Someone had to do it.

It might as well be me.

And if I might say myself.

My best blog to date.

(Remember the plight of the Polar Bears, is no joke.)

PRESIDENT OF WHAT?

United States of America; new dictionary definition:

Known as the USA, this conglomeration of a nation has gone bad on its reputation. It once stood for solid abstractions, like statues, these were called freedom, freedom, and freedom. It all depends on your view of what freedom is.

Freedom is red and or blue, mixed up its more a dingy gray today.

Most of us are too busy to spend 40 hours a week checking the facts. There’s the rub!

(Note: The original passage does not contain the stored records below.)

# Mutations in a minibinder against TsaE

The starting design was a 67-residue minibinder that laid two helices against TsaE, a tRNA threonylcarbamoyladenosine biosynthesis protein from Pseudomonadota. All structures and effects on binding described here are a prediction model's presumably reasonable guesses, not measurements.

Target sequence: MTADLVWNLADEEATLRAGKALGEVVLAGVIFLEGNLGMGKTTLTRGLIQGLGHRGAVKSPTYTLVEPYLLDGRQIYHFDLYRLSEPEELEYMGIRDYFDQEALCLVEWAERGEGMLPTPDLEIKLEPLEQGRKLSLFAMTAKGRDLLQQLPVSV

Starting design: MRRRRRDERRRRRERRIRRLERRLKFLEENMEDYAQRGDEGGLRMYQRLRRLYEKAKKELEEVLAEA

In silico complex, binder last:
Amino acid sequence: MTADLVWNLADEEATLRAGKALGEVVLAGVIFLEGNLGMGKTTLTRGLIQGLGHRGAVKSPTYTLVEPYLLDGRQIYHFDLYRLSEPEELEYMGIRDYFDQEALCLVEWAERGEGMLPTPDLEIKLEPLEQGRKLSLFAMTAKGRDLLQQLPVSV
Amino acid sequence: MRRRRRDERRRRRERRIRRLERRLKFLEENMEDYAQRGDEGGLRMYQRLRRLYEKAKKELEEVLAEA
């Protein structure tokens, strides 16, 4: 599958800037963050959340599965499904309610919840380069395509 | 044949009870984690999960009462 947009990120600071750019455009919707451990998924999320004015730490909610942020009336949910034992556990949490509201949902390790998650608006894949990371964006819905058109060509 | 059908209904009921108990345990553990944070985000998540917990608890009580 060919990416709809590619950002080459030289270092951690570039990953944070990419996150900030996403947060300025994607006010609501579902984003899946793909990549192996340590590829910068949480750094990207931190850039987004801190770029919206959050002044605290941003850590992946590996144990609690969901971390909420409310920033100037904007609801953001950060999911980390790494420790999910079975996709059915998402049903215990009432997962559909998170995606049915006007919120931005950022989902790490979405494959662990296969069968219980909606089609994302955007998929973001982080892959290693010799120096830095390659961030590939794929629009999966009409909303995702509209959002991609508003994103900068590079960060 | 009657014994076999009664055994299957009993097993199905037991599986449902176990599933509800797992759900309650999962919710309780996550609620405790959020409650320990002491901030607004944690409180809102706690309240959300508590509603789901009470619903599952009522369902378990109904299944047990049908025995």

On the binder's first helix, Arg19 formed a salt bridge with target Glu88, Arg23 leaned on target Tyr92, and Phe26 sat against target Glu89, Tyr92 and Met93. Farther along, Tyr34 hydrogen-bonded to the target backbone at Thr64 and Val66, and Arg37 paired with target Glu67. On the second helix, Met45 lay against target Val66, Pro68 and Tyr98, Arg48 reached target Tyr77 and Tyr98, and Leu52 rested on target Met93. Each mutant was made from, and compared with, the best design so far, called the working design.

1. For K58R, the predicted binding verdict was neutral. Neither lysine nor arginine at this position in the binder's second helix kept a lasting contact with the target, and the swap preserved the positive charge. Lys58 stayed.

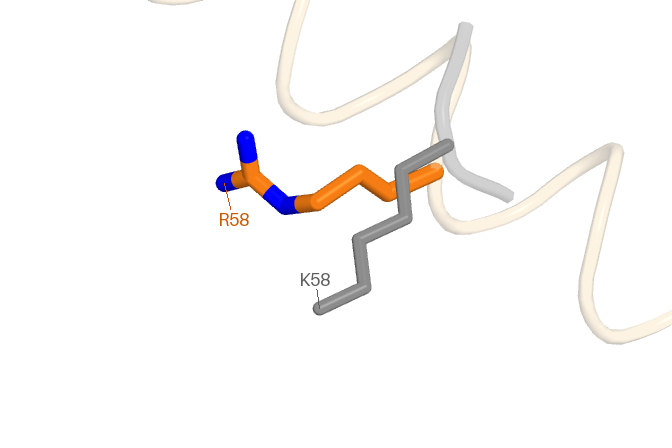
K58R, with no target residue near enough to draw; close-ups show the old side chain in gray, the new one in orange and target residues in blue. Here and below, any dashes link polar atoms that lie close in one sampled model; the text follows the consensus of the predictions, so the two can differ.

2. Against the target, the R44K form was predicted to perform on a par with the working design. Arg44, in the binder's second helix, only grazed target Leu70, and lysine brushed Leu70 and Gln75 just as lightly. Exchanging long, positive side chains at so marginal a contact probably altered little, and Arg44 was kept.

And we are thus over a barrel, a barrel of oil and who lets whose ideas out and who has the dough to administer our infusions of select notions into the potions that lean our impressions into our choice for digestion. (That last sentence was a tolerance test to see if bad writing influences your pursuit of ideas, actually this whole post is.). Then we eat the stuff cause it is all that’s on the table.

Along comes the blognation army of all manner of good or ill mannered know enough alls, like meself, who write in ways we click off, or tick us off, or even better, we ignore.

In the USA, it is now the citizenry who are reduced to cartoon characters. It has seemingly always been that way. If you kiss a baby you are OK with me! Am I really pencil lead?

Be seen at church, or praying-eyes closed a must, and claim to be an evil angel, I mean evangelical, and I pull the leaver, press the button, scribble in the oval, that kinda looks like it is across from my holy man-woman. Presto! Freedom (our kind) and salvation in one ten minute finger flapping finale! Line up those Fs’ cause that is the grade we deserve. Give me the I voted stamp. Give me a head clamp.

They were piling up on the poor woman so I switched my vote to her. Well isn’t that nice. Is that the sense of responsibility our citizens have acquired from where? Reality TV shows?

I am irrelevant enough without being insulted by this information on my cartoon life presumed by the hyperbole media-ocrity. I am such a fool in fact, that I am about to watch a Democratic debate in a few minutes. Why do I do this to myself?

We need a psychiatrist as president, that should be the first qualification, second qualifications should be being an exorcist, a definite must. The person should probably be a woman, since they are usually more broad minded by design, and not looking for or pulled around by that testosterone high. Unfortunately this election might be the exception example that defeats the woman rule.

In fact, we probably should draft a president from a list of conscientious objectors to the presidency. These rare but qualified leaders should not be allowed to skirt their responsibility to lead cartoon USA. They could not be less qualified than what we have come to know of an allegedly real president, or vice ridden president.

I have to get off-line, since excitement and two dimensional reinvented characters are about to prove how similar they really are in different ways. I hope dinner isn’t so cynical.

Happy Voting on your favorite character.